31/10/2016

Doce vinho


Uma luz se acende na terceira janela do segundo andar. Havia uma planta repousando na beirada, o girassol me apontava a luz onde brotou. Imaginei a mulher que morava lá, ela deve estar sem sono para ligar a TV, será que o trabalho está muito sobrecarregado? ou é problema de amor? Ela estava usando sua pantufa colorida, um pijama amarelo e os cabelos amarrados. Eu sei quem ela é?

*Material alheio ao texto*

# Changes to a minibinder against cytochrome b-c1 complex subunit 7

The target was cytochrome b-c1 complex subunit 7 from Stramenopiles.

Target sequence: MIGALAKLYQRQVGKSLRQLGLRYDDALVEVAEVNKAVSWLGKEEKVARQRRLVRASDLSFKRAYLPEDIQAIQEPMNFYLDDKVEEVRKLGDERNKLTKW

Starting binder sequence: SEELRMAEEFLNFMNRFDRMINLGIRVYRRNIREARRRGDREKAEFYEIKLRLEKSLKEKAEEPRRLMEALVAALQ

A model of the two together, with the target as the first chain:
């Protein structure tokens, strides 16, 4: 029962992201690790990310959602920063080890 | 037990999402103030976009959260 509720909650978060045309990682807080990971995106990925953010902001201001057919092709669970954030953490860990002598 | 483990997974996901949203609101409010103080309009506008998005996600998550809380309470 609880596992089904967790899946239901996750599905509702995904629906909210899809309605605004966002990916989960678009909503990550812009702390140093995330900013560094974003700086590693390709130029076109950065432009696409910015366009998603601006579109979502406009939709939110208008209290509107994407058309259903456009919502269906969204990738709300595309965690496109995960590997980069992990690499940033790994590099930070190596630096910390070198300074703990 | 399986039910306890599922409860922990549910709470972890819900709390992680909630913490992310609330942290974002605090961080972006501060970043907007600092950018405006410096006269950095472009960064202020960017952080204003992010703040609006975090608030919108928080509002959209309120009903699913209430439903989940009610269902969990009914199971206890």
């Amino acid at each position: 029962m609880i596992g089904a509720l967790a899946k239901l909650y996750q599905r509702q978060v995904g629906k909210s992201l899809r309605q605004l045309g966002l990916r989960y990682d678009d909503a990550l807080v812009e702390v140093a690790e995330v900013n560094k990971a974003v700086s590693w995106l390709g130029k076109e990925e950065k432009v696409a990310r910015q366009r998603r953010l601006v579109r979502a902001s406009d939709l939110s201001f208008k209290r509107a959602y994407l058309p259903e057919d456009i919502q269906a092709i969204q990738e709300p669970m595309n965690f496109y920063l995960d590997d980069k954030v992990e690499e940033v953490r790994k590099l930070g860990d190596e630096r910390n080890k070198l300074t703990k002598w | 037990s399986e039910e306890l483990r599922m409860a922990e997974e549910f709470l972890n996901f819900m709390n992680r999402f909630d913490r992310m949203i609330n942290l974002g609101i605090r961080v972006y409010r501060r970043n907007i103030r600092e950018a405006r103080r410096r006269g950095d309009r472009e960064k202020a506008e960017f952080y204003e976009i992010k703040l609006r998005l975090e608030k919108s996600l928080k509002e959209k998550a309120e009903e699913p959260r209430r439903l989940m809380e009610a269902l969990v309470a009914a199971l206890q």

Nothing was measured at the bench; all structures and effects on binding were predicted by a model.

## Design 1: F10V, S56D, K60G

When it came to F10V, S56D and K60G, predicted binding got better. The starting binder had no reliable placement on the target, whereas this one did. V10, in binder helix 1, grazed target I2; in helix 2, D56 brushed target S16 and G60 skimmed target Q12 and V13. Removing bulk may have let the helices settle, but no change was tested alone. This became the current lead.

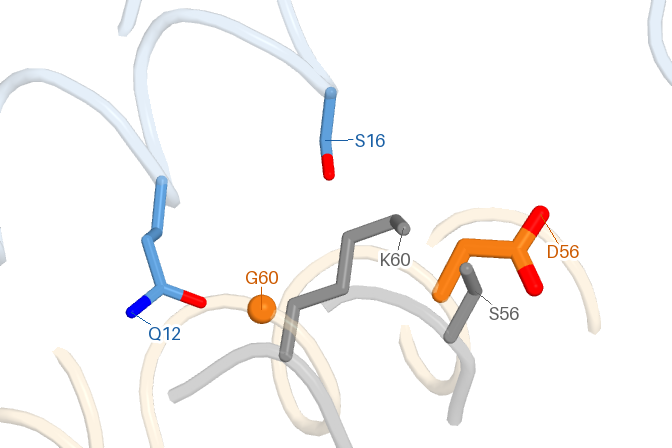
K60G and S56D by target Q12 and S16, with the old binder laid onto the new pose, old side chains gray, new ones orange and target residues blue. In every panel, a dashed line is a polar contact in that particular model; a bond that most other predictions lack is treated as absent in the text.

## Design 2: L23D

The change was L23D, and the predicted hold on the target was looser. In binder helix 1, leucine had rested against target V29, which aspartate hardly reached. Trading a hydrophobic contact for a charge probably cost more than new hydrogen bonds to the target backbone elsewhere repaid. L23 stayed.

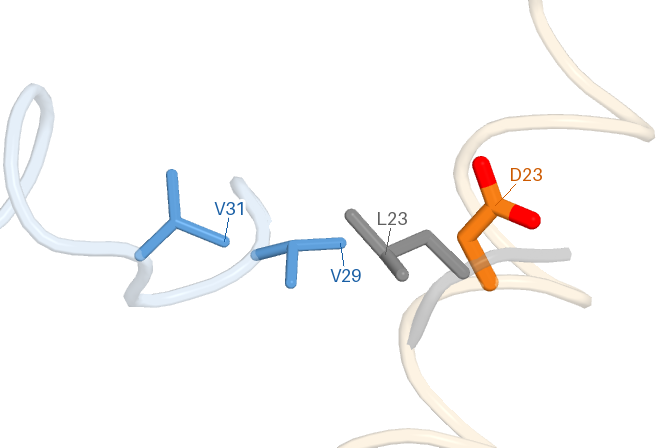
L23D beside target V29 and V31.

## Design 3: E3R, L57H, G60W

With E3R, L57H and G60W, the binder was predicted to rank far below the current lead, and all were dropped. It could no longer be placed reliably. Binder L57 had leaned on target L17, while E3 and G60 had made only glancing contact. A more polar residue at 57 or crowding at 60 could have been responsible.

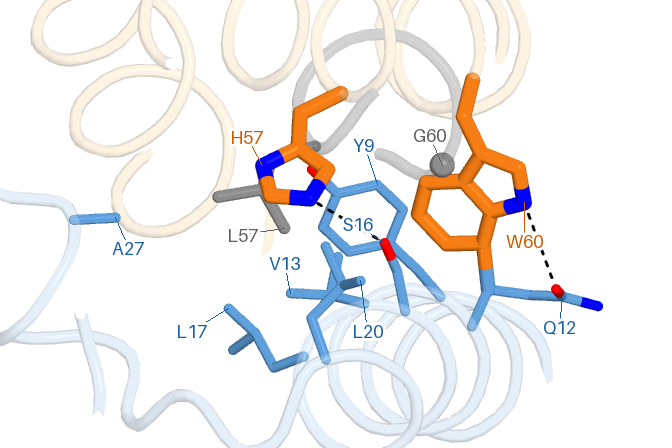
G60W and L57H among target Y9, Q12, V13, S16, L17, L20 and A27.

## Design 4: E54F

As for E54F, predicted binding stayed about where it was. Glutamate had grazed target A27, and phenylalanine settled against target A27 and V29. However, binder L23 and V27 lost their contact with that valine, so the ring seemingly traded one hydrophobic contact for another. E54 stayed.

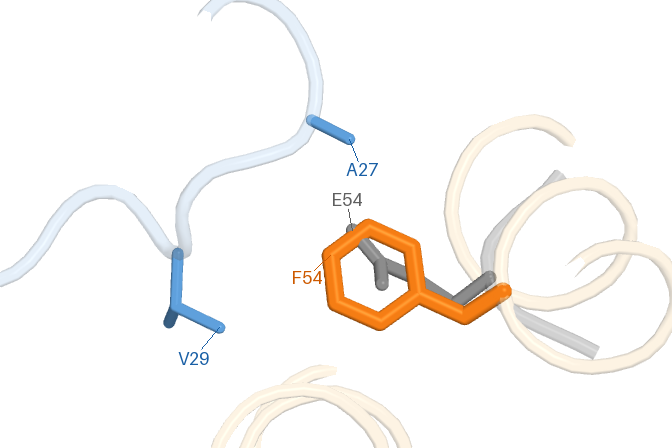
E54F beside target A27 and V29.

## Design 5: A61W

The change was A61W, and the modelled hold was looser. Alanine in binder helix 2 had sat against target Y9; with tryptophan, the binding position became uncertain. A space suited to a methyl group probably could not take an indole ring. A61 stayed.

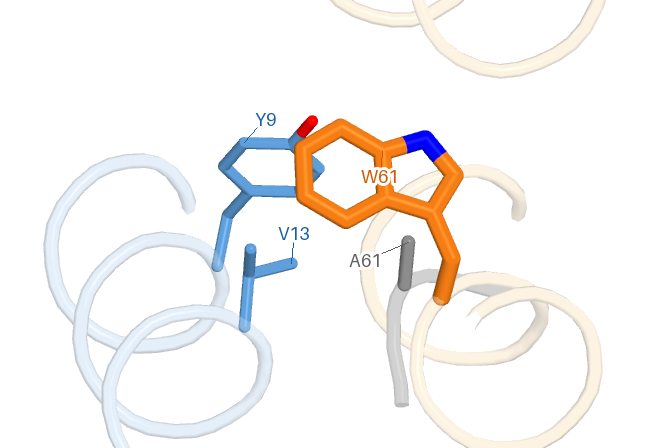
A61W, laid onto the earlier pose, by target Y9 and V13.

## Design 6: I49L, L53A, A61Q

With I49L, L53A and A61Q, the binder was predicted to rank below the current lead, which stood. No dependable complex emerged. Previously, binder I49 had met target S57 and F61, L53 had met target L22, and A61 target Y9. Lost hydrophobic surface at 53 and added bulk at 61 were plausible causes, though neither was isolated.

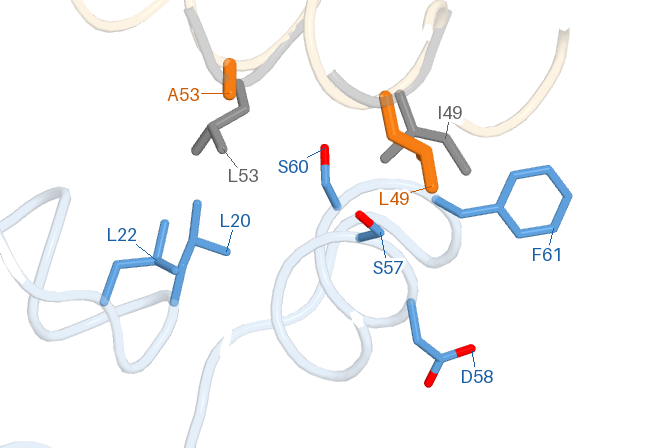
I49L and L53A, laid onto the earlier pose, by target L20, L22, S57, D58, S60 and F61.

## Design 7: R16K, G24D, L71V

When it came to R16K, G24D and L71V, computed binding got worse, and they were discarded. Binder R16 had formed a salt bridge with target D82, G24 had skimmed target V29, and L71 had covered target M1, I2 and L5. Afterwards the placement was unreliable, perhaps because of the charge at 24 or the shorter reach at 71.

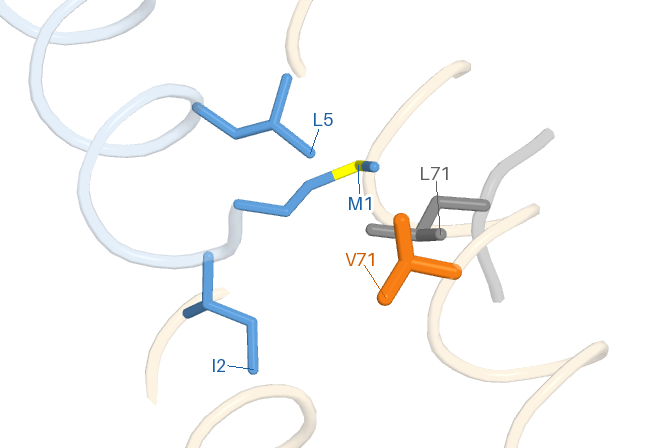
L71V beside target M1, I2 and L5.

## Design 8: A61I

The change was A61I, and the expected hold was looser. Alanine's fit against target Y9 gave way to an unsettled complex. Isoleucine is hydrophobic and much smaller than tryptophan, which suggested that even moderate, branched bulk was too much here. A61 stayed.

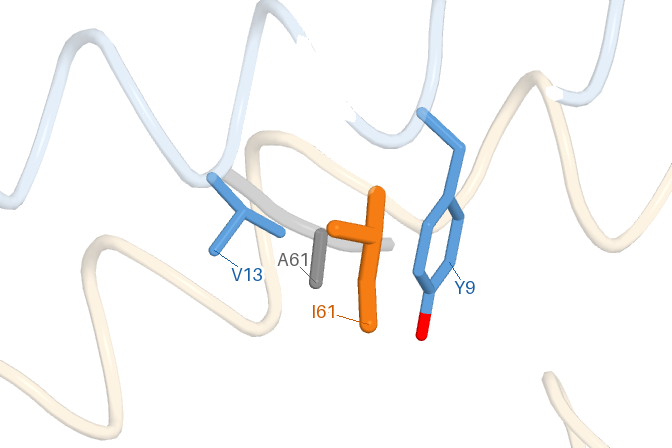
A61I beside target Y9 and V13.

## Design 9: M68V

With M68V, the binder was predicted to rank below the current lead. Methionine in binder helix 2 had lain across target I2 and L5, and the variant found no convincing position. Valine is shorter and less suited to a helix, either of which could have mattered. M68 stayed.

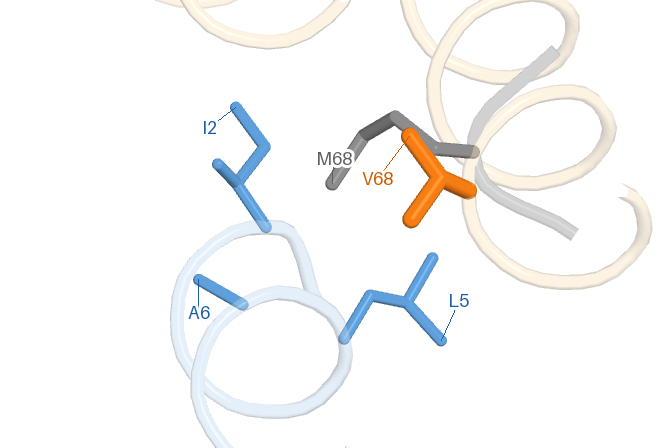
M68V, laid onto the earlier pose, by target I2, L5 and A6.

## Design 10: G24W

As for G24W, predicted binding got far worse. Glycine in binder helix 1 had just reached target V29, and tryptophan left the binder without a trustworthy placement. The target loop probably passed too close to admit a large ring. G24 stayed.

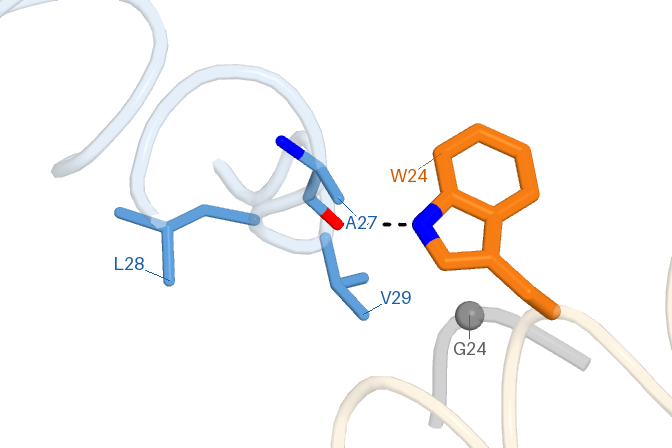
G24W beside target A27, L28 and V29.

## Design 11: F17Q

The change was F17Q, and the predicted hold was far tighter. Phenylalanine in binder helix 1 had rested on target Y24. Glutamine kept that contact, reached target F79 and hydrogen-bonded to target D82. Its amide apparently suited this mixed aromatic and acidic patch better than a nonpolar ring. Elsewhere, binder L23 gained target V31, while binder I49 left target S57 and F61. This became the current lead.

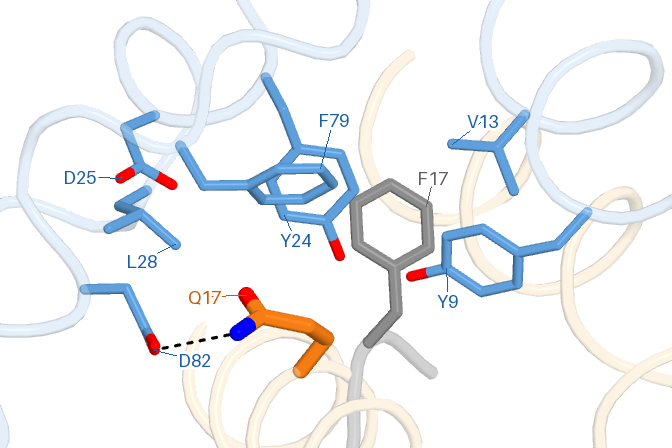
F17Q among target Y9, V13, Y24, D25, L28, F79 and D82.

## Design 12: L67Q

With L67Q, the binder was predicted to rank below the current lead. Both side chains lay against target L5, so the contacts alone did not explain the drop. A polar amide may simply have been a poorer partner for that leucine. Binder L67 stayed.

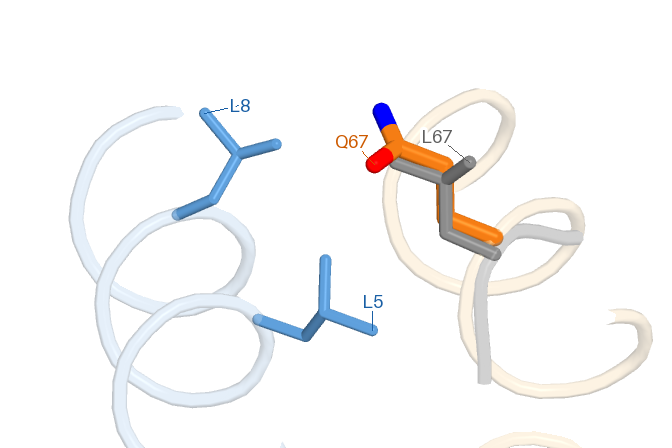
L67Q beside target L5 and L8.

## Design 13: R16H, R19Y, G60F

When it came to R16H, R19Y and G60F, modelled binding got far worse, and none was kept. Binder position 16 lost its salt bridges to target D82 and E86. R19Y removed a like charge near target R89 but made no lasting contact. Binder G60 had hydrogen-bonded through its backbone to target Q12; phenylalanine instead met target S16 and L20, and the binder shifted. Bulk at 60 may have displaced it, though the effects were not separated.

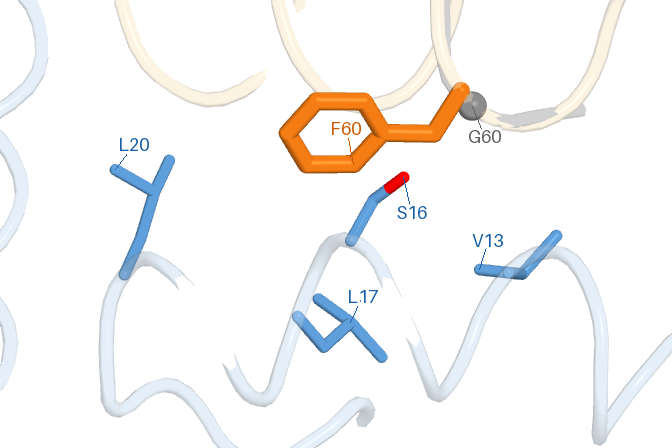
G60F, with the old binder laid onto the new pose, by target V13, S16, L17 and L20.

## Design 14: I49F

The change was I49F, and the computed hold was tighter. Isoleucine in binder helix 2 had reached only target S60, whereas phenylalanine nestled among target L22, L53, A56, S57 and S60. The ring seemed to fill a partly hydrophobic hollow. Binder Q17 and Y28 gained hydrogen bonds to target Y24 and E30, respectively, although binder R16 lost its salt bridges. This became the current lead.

Lembro quando meu primeiro namorado me dizia que eu era sonhadora demais, sentia demais. Depois eu tentei calar minha boca e minha mente para agradar os artifícios alheios. Estava explodindo por dentro, era a fuga de mim mesmo. Mil perdões, só sei ser o que sou. Compreendi ao longo da vida que não adianta amputar sentimentos, crenças, jeitos por pessoas que não te amam de volta. É a moda de sofrer sem razão, ainda bem que sempre fui brega. Aquela mulher de cabelos loiros e olhos arregalados no segundo andar ainda não aprendeu isso. Eu bebo um vinho que acabei de comprar num supermercado e rastejo memórias mortas só para lembrar. As pessoas a minha volta conversam com felicidade na boca e tristeza nos olhos, a bebida precisa matar suas dúvidas e amores.

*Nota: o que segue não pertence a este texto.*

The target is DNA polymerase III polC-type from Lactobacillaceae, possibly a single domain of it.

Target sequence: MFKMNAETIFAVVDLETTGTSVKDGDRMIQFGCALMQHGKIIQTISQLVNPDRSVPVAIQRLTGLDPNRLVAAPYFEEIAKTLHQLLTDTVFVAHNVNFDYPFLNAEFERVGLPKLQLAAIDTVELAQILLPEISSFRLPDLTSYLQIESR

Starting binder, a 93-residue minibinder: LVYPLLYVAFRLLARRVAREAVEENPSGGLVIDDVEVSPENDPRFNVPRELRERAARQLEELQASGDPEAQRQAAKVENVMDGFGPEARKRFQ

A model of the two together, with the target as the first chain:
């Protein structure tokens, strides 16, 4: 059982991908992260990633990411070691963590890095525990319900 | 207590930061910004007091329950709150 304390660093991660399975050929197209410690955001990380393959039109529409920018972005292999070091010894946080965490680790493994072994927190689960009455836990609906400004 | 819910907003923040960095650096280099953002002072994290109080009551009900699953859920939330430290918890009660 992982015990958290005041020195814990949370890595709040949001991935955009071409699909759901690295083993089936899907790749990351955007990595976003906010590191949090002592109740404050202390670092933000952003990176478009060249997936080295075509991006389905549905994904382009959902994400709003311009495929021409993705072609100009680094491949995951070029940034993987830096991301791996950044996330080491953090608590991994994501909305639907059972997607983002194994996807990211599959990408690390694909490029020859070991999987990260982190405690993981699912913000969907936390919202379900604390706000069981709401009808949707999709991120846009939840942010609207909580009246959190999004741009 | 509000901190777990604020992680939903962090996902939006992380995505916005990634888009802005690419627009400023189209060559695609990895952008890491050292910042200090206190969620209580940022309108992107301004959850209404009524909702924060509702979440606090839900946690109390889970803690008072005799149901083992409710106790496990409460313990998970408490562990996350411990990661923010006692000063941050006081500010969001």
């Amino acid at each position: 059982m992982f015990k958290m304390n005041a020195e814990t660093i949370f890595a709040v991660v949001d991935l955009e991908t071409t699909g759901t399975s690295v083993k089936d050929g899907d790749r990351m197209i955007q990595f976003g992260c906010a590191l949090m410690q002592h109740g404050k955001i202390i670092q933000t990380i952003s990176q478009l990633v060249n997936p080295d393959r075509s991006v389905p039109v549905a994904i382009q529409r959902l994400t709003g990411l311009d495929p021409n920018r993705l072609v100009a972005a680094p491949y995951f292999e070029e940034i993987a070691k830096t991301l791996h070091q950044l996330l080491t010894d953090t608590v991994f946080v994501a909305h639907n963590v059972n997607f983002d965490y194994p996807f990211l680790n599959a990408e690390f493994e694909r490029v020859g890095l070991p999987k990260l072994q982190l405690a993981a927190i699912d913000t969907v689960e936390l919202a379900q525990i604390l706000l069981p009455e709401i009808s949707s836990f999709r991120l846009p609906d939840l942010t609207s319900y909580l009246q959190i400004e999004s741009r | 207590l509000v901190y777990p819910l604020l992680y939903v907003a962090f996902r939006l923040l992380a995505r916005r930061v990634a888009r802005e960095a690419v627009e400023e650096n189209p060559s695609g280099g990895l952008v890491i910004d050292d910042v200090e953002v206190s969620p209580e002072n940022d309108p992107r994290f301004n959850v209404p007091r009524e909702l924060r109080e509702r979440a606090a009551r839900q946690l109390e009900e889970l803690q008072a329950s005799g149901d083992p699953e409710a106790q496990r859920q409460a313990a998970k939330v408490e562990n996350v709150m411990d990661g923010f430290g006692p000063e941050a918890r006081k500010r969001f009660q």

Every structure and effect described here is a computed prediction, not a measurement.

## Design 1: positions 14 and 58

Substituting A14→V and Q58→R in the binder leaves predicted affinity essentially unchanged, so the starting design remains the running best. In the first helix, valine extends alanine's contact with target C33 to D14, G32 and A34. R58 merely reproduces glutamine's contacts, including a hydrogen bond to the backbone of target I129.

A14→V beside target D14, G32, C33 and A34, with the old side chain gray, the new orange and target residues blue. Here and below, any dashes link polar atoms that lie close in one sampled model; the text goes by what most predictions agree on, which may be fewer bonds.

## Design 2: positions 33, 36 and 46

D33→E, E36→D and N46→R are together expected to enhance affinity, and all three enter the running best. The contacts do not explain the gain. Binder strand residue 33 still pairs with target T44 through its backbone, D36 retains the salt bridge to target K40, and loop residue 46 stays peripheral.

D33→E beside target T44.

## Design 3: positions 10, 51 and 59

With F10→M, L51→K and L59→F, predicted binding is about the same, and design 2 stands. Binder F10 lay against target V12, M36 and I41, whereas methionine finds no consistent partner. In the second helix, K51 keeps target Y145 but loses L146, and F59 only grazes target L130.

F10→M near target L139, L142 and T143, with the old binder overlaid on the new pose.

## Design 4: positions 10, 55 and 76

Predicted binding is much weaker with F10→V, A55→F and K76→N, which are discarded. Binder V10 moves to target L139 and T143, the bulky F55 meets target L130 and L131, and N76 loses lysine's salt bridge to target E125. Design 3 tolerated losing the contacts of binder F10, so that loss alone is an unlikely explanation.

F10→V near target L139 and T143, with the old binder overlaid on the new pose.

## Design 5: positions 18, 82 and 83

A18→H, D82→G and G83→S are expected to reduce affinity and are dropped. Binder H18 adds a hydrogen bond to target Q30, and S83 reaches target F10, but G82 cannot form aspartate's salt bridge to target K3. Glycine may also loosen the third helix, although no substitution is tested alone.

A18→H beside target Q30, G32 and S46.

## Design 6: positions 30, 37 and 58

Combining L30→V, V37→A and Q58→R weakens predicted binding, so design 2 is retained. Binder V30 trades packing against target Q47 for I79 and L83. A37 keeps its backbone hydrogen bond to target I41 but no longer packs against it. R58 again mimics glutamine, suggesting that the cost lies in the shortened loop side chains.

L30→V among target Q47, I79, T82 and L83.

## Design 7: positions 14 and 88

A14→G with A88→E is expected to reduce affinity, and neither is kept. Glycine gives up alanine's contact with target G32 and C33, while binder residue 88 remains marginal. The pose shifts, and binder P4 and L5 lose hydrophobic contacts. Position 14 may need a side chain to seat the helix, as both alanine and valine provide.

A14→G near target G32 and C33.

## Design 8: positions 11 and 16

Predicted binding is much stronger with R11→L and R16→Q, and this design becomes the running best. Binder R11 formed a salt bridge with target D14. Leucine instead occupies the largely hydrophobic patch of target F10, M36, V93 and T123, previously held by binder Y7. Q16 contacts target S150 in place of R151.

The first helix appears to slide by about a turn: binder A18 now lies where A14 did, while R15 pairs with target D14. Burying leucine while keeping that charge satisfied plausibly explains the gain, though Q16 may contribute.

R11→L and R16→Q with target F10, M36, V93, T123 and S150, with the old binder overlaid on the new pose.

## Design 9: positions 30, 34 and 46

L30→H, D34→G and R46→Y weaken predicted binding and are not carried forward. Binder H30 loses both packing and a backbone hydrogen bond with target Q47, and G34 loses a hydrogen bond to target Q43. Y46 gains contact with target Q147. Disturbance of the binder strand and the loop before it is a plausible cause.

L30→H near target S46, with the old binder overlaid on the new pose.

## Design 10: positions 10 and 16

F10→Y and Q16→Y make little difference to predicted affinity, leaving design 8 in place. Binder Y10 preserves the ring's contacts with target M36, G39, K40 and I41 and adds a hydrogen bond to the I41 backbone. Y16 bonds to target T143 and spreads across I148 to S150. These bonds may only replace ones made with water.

Tragam-me uísque, cerveja ou mais vinho. Tragam-me révolvers, cordas ou espadas. Que comece a luta noturna contra minha mente, que comece mais uma noite de insônia. Um brinde a mim, um brinde a Helena, Maria ou Celina seja lá qual for o nome da moça sentada naquela janela olhando pra mim, no segundo andar.